Stoves gave the action stations signal to his three tanks standing along both sides of the road to the airfield of Pushkin, ordered his own tank-driver to move behind a shed and keep his engine running, and to provide cover towards the south. He then inspected the pickets outside the village of Malaya Kabosi, together with Captain von Berckefeldt.

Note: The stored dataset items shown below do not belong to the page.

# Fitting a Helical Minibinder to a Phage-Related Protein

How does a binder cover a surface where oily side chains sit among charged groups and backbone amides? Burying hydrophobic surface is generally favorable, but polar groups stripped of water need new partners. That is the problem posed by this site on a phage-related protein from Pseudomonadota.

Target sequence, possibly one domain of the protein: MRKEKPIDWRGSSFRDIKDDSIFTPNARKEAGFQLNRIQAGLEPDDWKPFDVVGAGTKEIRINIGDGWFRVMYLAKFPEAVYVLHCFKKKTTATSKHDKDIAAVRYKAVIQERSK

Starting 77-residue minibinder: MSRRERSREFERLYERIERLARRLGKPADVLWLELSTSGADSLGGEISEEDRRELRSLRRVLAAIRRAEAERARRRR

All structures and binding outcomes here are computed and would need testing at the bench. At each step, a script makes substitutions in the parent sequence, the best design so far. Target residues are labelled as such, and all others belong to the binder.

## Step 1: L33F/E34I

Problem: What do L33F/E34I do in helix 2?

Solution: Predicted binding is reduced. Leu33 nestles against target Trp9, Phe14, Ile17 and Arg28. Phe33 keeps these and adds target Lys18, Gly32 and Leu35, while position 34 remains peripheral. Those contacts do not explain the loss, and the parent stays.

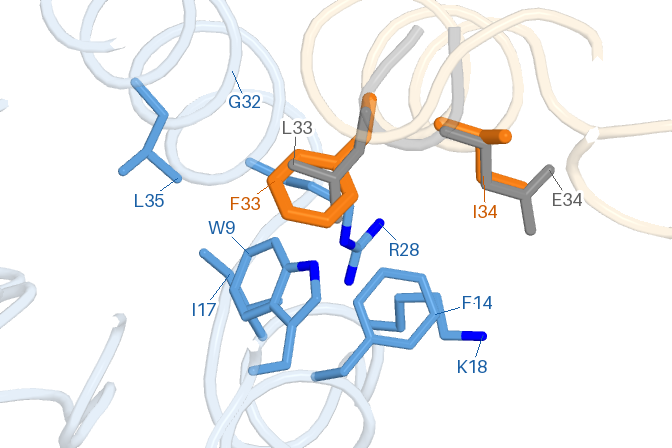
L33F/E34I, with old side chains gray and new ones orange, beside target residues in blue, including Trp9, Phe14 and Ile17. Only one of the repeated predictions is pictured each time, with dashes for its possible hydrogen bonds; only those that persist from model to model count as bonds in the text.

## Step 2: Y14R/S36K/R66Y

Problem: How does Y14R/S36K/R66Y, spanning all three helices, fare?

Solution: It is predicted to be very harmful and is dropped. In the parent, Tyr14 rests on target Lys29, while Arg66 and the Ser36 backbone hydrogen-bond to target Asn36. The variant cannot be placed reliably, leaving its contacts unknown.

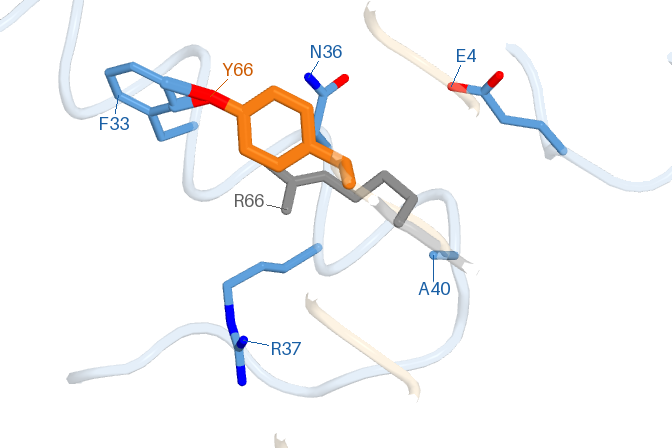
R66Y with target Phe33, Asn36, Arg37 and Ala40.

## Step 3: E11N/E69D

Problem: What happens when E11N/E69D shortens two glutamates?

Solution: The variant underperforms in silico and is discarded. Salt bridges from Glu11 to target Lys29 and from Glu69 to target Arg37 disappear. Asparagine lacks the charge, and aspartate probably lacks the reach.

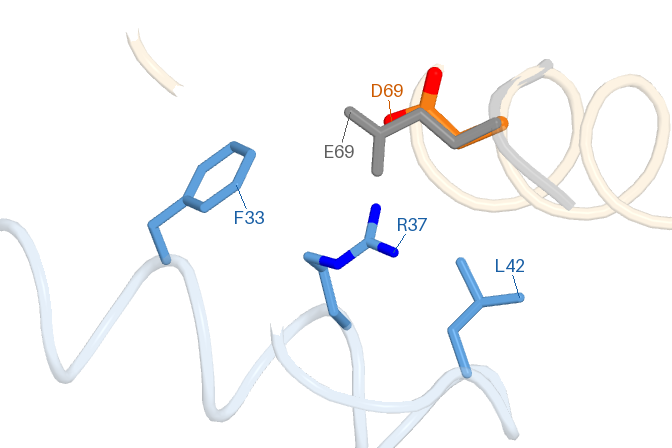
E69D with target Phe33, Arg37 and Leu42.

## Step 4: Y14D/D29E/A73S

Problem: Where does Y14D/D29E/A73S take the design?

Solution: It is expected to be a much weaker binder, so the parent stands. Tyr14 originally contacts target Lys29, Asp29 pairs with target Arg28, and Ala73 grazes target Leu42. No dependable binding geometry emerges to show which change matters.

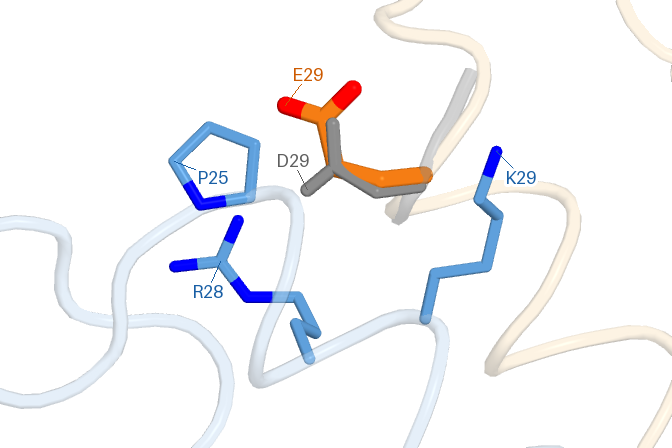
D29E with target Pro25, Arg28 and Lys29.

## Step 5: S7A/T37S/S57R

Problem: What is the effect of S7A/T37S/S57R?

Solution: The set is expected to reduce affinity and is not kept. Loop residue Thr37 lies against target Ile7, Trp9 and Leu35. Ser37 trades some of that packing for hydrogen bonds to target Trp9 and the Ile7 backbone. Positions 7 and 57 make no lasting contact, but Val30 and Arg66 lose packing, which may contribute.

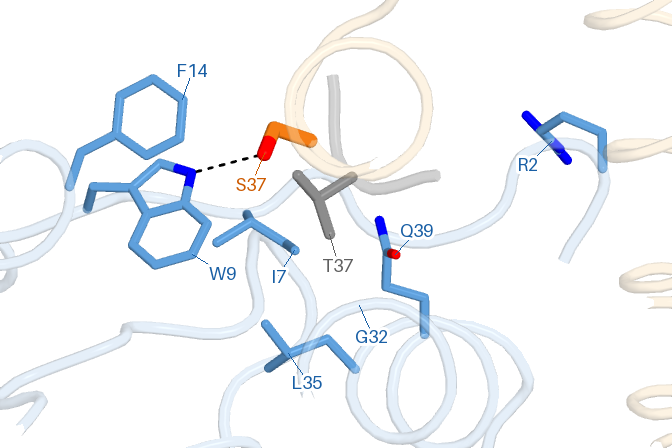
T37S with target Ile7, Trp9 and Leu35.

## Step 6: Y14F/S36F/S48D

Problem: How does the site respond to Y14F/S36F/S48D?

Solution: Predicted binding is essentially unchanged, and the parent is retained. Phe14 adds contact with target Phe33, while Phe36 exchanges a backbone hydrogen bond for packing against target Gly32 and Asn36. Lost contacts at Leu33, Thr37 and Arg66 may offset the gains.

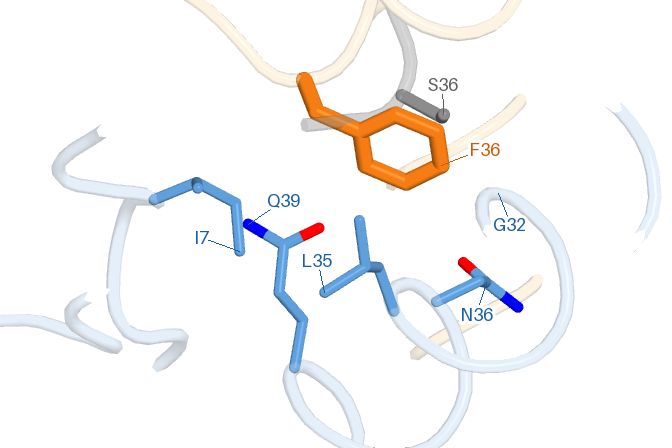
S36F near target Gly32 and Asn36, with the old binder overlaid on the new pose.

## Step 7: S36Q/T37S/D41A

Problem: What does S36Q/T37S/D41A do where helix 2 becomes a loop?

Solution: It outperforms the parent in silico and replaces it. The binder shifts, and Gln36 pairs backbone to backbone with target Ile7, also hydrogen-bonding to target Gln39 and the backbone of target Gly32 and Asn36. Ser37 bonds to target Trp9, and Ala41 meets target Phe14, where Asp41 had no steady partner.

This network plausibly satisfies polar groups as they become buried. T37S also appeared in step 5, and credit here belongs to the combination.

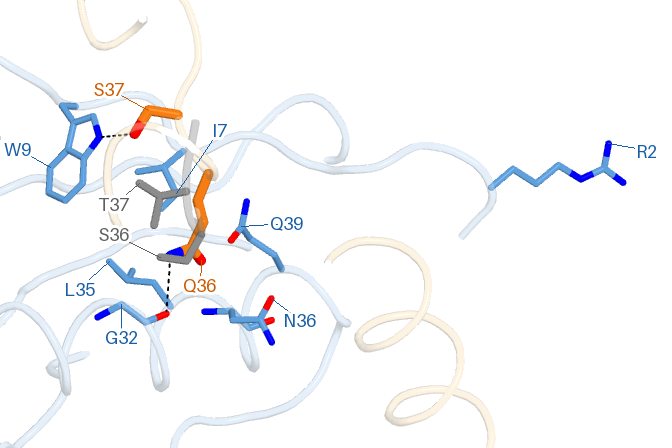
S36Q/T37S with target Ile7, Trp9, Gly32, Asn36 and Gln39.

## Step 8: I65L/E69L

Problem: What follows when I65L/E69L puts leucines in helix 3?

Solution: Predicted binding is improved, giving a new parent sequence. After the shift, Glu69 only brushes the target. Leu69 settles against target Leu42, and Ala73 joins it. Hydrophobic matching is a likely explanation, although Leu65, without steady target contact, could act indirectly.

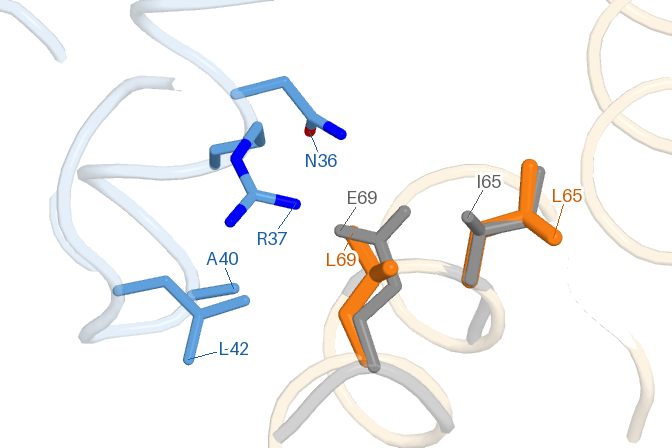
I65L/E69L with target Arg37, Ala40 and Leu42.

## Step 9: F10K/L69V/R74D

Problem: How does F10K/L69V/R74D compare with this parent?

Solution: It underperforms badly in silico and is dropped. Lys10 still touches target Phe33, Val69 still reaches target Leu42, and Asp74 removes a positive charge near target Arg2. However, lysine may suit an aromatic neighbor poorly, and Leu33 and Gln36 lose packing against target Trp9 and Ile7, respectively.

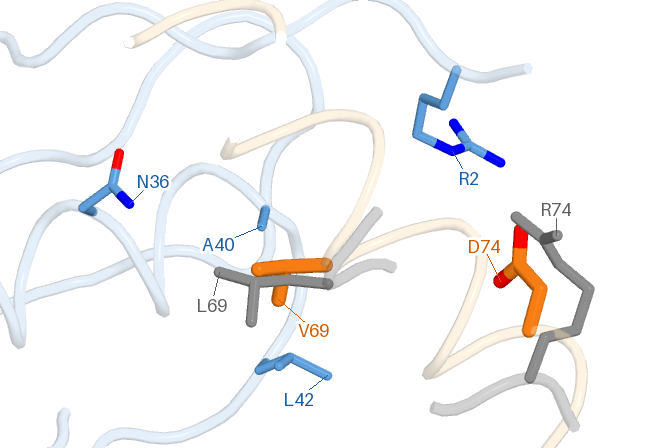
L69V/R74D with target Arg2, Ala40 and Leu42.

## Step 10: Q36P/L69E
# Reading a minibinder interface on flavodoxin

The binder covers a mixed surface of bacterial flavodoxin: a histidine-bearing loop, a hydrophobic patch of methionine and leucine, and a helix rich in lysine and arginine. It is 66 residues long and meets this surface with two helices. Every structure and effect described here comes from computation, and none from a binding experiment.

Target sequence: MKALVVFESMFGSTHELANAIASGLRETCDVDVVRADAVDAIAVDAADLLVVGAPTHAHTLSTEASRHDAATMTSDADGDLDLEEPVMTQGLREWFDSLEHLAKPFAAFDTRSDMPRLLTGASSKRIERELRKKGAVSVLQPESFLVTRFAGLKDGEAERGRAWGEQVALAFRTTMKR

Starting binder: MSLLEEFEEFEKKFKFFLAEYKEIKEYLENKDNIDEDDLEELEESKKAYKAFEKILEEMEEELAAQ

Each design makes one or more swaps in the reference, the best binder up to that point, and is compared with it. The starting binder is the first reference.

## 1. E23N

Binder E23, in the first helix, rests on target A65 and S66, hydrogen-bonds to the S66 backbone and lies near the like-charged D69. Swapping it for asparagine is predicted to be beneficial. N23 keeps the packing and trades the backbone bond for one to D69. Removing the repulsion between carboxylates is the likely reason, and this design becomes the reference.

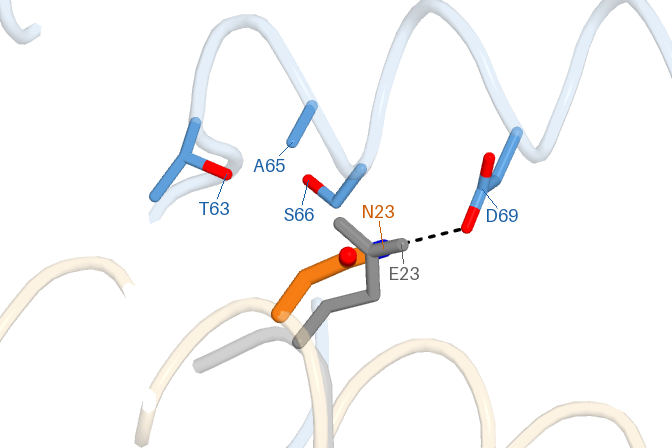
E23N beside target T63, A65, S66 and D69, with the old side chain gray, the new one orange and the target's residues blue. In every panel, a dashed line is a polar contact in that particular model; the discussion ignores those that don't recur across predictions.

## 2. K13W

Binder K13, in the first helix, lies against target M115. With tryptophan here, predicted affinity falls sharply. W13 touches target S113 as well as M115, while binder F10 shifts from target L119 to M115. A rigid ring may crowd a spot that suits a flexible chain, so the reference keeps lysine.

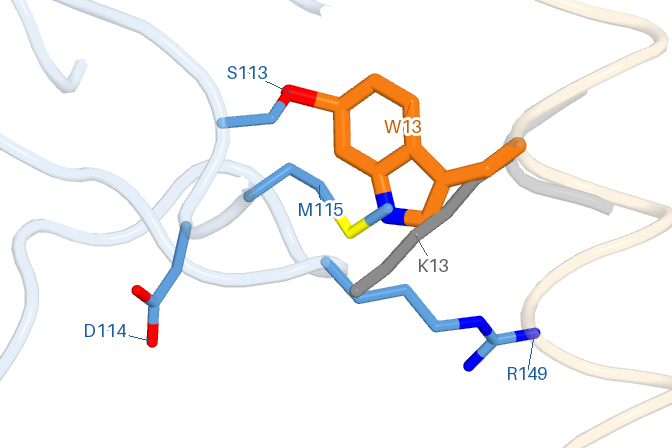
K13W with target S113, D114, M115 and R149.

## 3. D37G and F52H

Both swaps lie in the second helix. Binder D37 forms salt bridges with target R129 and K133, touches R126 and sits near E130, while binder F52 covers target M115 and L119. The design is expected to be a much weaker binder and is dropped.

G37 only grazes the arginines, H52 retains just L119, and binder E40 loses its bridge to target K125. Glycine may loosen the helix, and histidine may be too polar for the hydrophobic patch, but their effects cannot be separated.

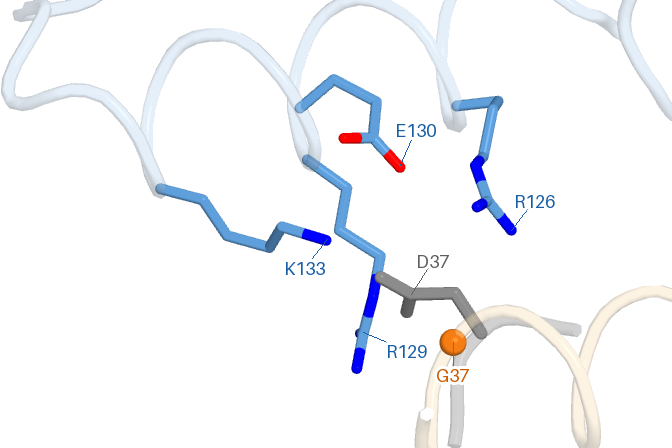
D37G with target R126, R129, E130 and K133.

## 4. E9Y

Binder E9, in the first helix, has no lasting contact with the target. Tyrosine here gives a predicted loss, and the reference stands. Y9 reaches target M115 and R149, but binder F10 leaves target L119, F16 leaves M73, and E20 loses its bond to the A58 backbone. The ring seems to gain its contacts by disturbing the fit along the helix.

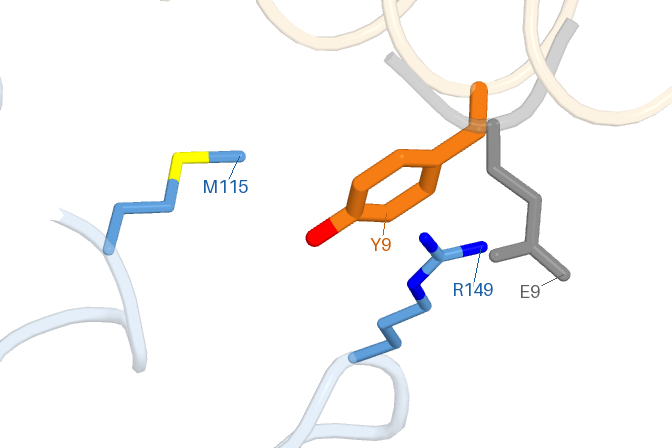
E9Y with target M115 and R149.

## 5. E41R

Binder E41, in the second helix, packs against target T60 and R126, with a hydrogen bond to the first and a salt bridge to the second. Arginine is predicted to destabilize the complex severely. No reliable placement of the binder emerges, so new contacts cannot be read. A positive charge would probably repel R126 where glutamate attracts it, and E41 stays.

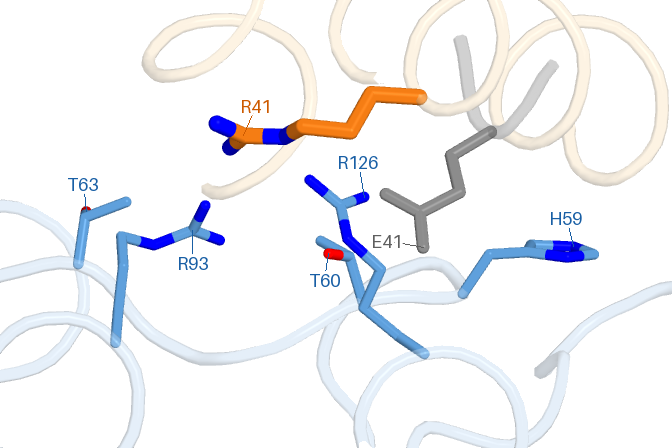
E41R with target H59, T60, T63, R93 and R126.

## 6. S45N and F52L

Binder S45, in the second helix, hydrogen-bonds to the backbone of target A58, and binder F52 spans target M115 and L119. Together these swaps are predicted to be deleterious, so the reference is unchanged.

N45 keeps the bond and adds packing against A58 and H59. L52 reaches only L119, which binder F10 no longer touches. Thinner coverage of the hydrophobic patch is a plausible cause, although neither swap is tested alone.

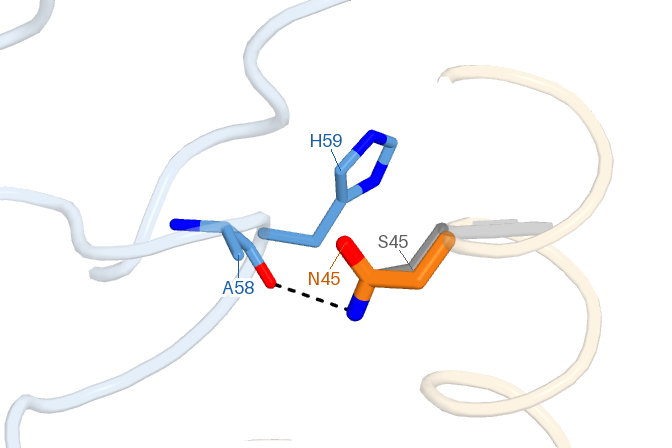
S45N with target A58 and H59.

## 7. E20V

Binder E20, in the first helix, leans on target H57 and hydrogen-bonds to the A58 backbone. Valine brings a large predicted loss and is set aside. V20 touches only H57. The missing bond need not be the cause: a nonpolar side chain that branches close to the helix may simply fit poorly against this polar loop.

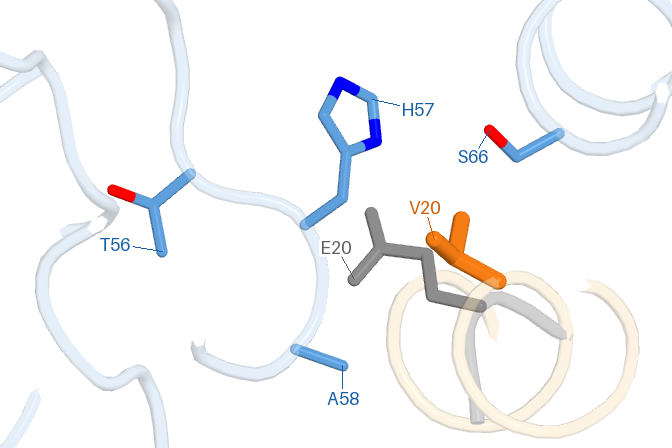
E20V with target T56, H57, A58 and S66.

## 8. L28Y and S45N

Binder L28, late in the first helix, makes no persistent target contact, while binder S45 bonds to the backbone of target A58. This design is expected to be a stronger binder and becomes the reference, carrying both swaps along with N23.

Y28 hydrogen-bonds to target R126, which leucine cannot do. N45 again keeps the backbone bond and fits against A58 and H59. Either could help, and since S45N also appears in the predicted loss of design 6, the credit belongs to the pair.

Thick eddies of morning mist were contending with the sun. The time was 0700 hours. Sergeant Bunzel's tank, No. 612, slowly moved on to the road.

 

Suddenly, as if they had sprung from the ground, two enormous KV-2s stood in front of them. Stoves and Berckefeldt flung themselves into the roadside ditch. But at that moment came a crash. Bunzel had been on the alert. Once more his 5-cm. tank cannon barked. The leading Soviet tank stopped. Smoke began to issue from it. The second moved forward past it. This one was hit by Sergeant Gulich, whose tank, No. 614, stood on the far side of the road. The very first shell scored a direct hit. The crew of the KV-2 baled out.